■ **INSTRUCTIONS TO FOLLOW**:
From the entries below, please output exactly the lines starting at the one containing "Student: Quick question: do" and ending at the one containing "Tutor: No, it is predicted", both included.

BEGIN

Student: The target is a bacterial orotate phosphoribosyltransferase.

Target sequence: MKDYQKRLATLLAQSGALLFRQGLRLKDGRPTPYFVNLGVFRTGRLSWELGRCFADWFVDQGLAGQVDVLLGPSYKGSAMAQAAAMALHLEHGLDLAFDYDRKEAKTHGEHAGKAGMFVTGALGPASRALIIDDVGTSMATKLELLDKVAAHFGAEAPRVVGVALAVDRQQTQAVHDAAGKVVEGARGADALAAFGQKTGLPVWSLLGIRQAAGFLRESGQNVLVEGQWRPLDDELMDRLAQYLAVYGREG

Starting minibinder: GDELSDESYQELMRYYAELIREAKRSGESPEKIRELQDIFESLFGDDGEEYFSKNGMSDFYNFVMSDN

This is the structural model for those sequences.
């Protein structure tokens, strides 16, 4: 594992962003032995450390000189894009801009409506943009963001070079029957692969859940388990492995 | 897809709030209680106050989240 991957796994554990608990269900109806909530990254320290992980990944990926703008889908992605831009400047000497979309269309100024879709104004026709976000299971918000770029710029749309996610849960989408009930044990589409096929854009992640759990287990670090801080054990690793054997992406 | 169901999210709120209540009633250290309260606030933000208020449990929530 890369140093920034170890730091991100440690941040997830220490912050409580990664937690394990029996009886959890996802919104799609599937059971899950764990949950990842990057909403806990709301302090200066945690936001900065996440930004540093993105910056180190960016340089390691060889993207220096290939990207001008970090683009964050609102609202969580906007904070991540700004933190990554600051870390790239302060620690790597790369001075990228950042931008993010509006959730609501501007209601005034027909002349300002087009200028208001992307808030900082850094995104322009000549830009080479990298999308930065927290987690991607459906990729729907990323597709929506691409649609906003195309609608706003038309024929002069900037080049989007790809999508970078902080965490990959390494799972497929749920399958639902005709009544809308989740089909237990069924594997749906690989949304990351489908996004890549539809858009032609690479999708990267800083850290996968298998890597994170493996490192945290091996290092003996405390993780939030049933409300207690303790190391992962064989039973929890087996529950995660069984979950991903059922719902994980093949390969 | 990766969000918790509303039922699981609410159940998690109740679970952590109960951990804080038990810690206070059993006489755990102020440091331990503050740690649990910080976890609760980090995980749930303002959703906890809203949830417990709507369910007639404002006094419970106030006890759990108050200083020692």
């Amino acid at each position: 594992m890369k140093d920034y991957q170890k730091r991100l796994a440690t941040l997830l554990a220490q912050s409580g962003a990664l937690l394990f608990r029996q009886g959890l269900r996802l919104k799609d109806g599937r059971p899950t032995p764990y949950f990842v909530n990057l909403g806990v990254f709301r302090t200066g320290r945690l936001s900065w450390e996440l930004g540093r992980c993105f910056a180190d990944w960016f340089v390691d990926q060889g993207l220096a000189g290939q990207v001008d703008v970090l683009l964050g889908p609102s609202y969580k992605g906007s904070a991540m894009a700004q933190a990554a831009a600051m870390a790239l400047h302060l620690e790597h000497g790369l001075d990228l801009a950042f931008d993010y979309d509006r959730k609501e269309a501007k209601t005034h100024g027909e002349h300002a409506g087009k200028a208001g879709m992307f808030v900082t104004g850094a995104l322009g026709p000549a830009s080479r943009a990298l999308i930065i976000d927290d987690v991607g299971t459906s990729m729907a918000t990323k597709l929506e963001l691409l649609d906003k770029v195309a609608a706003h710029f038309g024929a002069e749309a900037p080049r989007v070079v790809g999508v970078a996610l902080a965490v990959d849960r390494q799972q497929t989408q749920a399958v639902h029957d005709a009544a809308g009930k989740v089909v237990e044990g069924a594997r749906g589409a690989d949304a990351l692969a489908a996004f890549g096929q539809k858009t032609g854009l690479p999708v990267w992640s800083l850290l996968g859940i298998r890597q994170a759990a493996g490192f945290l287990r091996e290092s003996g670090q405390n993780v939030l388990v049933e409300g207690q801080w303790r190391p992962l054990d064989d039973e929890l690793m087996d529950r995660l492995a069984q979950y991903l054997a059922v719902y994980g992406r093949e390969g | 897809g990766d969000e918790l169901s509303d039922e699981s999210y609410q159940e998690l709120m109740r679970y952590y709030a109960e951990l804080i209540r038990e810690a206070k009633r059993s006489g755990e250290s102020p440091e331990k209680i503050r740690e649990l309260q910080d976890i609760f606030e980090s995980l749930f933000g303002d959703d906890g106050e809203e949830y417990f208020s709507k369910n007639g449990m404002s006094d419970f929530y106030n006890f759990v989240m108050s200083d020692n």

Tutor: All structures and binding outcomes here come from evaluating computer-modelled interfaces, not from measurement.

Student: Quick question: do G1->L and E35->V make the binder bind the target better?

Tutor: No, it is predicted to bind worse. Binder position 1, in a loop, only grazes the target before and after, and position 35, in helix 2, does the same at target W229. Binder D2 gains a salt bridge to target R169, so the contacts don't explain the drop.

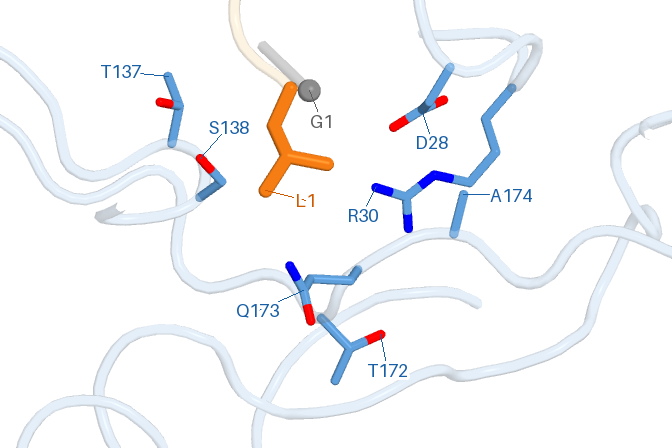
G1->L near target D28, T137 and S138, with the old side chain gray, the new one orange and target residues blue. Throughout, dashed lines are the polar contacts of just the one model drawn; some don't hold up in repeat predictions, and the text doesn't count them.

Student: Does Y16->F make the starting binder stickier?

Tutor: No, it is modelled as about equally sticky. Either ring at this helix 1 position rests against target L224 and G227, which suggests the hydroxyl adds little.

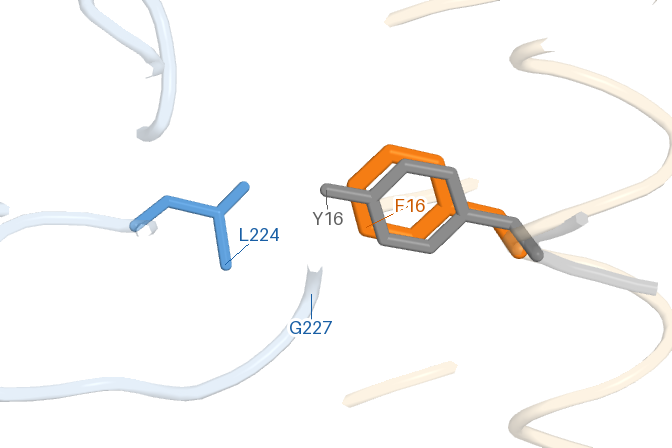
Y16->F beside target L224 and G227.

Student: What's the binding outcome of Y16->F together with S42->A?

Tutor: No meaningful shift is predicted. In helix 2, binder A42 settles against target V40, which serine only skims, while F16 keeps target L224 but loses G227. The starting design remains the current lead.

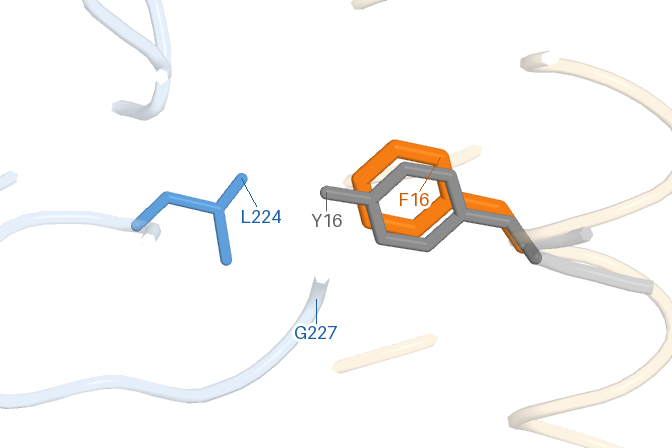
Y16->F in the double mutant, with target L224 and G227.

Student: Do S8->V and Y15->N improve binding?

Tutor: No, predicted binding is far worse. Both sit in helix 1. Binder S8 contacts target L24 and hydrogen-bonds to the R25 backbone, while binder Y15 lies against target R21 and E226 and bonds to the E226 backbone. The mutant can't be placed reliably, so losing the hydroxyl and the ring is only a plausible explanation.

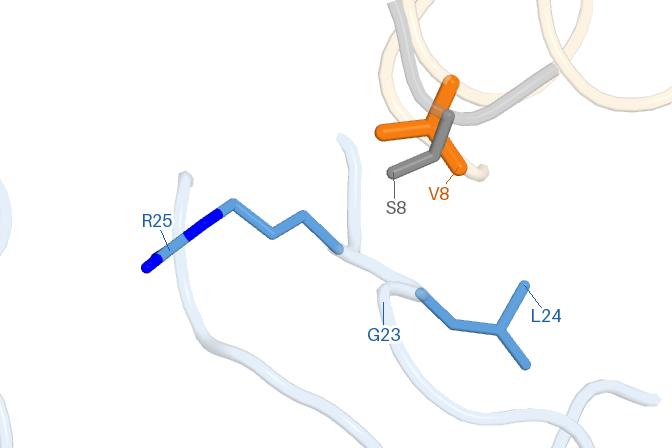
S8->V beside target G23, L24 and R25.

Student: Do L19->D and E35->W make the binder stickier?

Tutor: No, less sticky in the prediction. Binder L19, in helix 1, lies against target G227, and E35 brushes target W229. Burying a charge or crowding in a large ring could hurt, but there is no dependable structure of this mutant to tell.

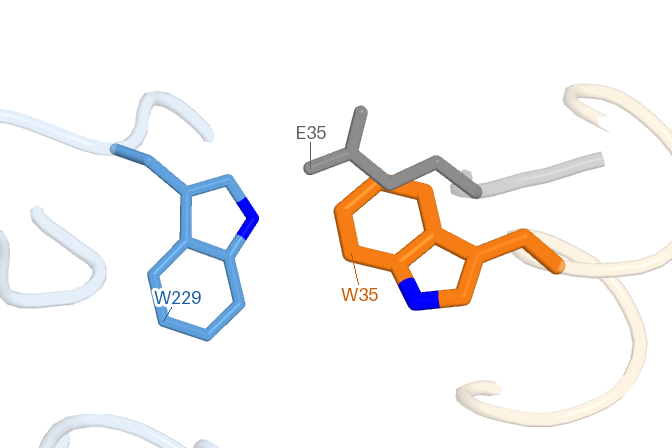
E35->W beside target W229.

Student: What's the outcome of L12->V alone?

END

■ **ANSWER SECTION**:
Student: Quick question: do G1->L and E35->V make the binder bind the target better?

Tutor: No, it is predicted to bind worse. Binder position 1, in a loop, only grazes the target before and after, and position 35, in helix 2, does the same at target W229. Binder D2 gains a salt bridge to target R169, so the contacts don't explain the drop.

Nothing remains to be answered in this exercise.